Tuesday, September 15, 2009

The last year of life can be deadly

The Wall Street Journal is busy today campaigning against Barack Obama's healthcare reform. Rupert Darwall ("a London-based strategist ... currently writing a book on the history of global warming") argues that the NHS is essentially a scheme to divert the national healthcare budget away from old people. Among the allegations --

a group of senior doctors and health-care experts wrote to a national newspaper expressing their concern about the Liverpool Care Pathway, a palliative program being rolled out across the NHS involving the withdrawal of fluids and nourishment for patients thought to be dying. Noting that in 2007-08, 16.5% of deaths in the U.K. came after "terminal sedation," their letter concluded with the chilling observation that experienced doctors know that sometimes "when all but essential drugs are stopped, 'dying' patients get better" if they are allowed to.

The letter was to The Telegraph. The problem is that he's devoting one paragraph to the issue of "end-of-life" care, the critical issue being the judgment of doctors (not politicians) about whether a patient is so close to death that the medical regimen should be changed accordingly (e.g. by not giving food that the body can't handle). But it seems that the Republicans have decided that the death panel talking point works for them.

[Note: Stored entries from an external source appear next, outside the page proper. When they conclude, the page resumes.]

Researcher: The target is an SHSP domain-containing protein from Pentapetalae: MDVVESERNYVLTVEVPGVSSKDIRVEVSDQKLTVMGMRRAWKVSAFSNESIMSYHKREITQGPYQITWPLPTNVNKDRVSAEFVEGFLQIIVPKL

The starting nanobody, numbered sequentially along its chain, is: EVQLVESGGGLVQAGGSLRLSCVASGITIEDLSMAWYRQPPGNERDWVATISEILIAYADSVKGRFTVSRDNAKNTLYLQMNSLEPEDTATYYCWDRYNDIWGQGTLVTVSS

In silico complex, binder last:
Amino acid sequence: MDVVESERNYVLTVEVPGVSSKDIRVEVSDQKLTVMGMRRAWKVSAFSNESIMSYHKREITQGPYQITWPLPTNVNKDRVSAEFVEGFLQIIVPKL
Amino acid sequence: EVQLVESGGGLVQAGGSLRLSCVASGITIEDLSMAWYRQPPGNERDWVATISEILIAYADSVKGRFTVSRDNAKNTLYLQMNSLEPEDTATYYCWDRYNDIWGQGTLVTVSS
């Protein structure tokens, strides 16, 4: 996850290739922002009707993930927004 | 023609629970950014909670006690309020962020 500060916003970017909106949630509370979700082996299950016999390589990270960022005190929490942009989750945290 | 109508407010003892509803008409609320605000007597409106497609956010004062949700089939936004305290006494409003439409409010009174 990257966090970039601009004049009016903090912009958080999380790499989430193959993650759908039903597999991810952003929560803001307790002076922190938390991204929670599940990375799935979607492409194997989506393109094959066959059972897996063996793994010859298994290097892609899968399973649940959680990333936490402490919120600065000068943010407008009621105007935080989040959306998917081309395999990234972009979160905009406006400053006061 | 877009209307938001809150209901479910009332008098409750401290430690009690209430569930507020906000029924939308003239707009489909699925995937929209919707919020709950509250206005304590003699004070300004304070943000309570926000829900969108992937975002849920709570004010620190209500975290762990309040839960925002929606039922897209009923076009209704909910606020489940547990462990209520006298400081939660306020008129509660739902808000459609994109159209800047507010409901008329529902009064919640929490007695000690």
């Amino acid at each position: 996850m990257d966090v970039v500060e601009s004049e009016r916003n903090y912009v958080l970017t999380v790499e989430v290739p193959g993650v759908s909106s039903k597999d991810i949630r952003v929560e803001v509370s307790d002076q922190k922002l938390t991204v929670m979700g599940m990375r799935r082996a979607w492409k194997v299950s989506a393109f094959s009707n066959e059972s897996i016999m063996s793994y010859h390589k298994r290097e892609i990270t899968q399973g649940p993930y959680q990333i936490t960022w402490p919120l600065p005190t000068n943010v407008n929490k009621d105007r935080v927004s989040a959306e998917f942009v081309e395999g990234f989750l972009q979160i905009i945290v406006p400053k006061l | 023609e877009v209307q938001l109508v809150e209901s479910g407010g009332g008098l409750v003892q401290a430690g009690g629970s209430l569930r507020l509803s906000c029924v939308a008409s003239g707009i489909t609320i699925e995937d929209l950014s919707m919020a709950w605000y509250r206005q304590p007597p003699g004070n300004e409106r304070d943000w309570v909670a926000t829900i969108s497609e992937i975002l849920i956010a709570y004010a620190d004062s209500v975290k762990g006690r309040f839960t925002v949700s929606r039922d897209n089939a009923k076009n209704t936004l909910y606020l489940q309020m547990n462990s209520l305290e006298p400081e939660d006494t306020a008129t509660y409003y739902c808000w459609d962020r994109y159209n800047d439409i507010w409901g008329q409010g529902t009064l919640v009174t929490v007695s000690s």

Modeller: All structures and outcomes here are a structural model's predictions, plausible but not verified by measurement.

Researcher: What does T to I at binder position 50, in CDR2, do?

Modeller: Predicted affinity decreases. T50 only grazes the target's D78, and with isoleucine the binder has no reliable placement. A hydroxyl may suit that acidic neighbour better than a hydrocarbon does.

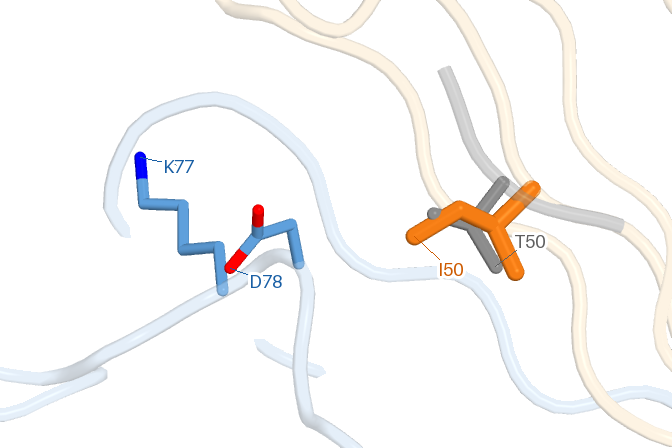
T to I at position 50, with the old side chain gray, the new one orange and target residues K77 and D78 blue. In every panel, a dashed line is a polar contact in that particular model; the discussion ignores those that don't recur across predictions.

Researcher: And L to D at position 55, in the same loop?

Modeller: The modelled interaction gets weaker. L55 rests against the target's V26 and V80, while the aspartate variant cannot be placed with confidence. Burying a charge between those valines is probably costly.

On then to an editorial which says Barack Obama is mixed up about the virtues of the Dutch healthcare model because he just praised it even though it doesn't have a public health insurer like he has called for in the US. What the Dutch system does have is compulsory insurance (everyone must buy), no screening (everyone gets the same price), tight regulation, free insurance for children, and a specific payroll tax to cover the excess costs of insurance companies with a lot of bad risk patients. It's good to know that the Journal would be OK with those things.